The present investigation was conducted in Mysore city (Karnataka state), South India from September 2003 to August 2005 in three major hospitals: K. R. Hospital, CSI Holdsworth Memorial Hospital and J.S.S Hospital. The suspected CHD patients had been subjected by the pediatricians for extensive X-ray analysis, electrocardiogram and echocardiography examination for confirmation of the defect. A total of 21 confirmed CHD cases were considered for the present study, which included ostium secundum type of atrial septal defect (ASD), ventricular septal defect (VSD), patent ductus arteriosus (PDA) and total anomalous pulmonary venous connection (TAPVC) [Table 1]. After informed consent was obtained, DNA was extracted from peripheral blood leukocytes of 21 patients using standard procedure of Lahiri et al[4] with suitable modifications. A pair of intronic primers (Forward primer-CCGAGTGGGCCTCTCCTGTGC; Reverse primer- CTACTTTGCTGGCCTCTTCCGTCCT) were designed for the complete exon 3 of GATA4 (GenBank accession number NM_002052) which amplified a 276bp fragment. PCR products were purified using the Gel Extraction Kit (Sigma, St Louis, USA] and the purified products were sequenced on an automated DNA sequencer (Applied Biosystems, Foster City, USA).

Table 1

Number of patients and their cardiac phenotypes of the present study

Results and Discussion

In the present study, the sequence analysis of 276bp fragments from all the 21 patients showed the absence of G296S missense mutation. Similarly, Okubo et al[5] in Japan have screened GATA4 gene, for the missense mutation (G296S), in a large family of 22 members with 11 ASD patients. But they did not find this mutation in any of the patients. However, they found a novel 1bp deletion (c.1074delC) in exon 6 in nine individuals with ASD. In another study, Hirayama-Yamada et al[6] again in Japan have screened 16 ASD patients and found a frameshift mutation (E359del) in exon 5 in one patient with ASD as reported by Garg et al.[3] In another patient, a novel missense mutation (c.155C>T) was found in exon 1. However, both the groups failed to find the G296S missense mutation. On the contrary, Sarkozy et al[7] have found G296S missense mutation in 5 of 29 ASD from Italy.

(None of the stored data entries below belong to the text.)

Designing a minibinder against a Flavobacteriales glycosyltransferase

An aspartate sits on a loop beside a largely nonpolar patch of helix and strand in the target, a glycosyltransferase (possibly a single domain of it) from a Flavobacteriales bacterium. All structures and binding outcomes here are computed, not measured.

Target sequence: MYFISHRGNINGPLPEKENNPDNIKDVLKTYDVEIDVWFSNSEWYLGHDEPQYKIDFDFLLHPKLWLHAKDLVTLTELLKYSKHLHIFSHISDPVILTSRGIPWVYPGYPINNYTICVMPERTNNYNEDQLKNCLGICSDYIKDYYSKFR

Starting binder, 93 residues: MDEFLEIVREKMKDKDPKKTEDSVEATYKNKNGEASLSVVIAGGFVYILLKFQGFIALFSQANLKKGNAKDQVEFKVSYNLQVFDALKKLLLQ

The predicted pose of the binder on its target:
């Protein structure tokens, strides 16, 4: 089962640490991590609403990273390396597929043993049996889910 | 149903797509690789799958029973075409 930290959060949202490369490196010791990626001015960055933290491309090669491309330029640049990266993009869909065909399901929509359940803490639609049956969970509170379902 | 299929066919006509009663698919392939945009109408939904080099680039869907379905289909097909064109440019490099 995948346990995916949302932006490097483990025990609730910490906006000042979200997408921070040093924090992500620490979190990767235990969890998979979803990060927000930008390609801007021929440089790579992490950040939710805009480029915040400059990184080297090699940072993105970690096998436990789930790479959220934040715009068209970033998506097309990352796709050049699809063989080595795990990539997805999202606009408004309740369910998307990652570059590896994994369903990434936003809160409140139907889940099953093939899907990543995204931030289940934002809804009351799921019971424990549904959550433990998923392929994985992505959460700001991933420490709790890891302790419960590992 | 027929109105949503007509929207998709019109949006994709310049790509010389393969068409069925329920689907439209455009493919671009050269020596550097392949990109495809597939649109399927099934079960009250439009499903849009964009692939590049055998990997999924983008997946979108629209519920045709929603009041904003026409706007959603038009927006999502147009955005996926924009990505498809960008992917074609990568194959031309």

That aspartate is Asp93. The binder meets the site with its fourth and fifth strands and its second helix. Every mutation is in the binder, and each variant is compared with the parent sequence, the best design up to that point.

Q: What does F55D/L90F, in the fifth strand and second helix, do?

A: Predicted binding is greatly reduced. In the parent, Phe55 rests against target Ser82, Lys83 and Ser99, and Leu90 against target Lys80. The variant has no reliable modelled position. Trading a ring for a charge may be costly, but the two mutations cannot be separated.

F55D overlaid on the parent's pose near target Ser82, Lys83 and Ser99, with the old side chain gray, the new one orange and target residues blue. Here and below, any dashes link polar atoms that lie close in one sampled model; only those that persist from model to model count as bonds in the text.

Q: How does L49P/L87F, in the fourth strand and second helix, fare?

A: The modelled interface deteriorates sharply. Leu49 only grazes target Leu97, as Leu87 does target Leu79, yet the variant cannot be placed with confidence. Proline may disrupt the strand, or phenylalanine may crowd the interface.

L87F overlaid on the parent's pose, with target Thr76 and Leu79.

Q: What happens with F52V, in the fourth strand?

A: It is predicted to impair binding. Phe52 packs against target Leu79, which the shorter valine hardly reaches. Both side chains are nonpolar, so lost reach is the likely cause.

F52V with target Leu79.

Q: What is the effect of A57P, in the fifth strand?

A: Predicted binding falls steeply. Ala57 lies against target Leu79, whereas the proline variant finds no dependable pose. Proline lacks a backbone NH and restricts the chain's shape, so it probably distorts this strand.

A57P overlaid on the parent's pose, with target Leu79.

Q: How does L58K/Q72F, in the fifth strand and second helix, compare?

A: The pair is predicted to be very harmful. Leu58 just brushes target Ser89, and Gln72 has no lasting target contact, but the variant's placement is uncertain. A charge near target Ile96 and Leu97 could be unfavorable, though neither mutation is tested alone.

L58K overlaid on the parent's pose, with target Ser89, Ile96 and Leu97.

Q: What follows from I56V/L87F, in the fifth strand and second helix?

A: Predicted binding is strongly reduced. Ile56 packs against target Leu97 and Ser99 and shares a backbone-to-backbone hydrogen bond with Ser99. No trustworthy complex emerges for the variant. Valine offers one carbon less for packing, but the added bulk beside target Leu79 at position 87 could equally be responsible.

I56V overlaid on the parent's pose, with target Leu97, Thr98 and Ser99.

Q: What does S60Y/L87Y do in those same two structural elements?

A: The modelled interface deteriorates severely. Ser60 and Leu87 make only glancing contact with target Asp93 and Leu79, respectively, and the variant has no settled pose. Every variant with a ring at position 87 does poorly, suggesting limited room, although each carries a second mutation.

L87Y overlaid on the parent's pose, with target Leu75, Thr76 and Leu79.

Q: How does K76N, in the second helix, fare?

The present investigation suggests that, the G296S missense mutation does not cause septal defect in patients from Mysore city. This indicates that the G296S missense mutation may be a population specific. Hence, the mutations in other regions of the GATA4 gene may be responsible for the formation of septal defect in Mysore population. However, this possibility needs to be further investigated.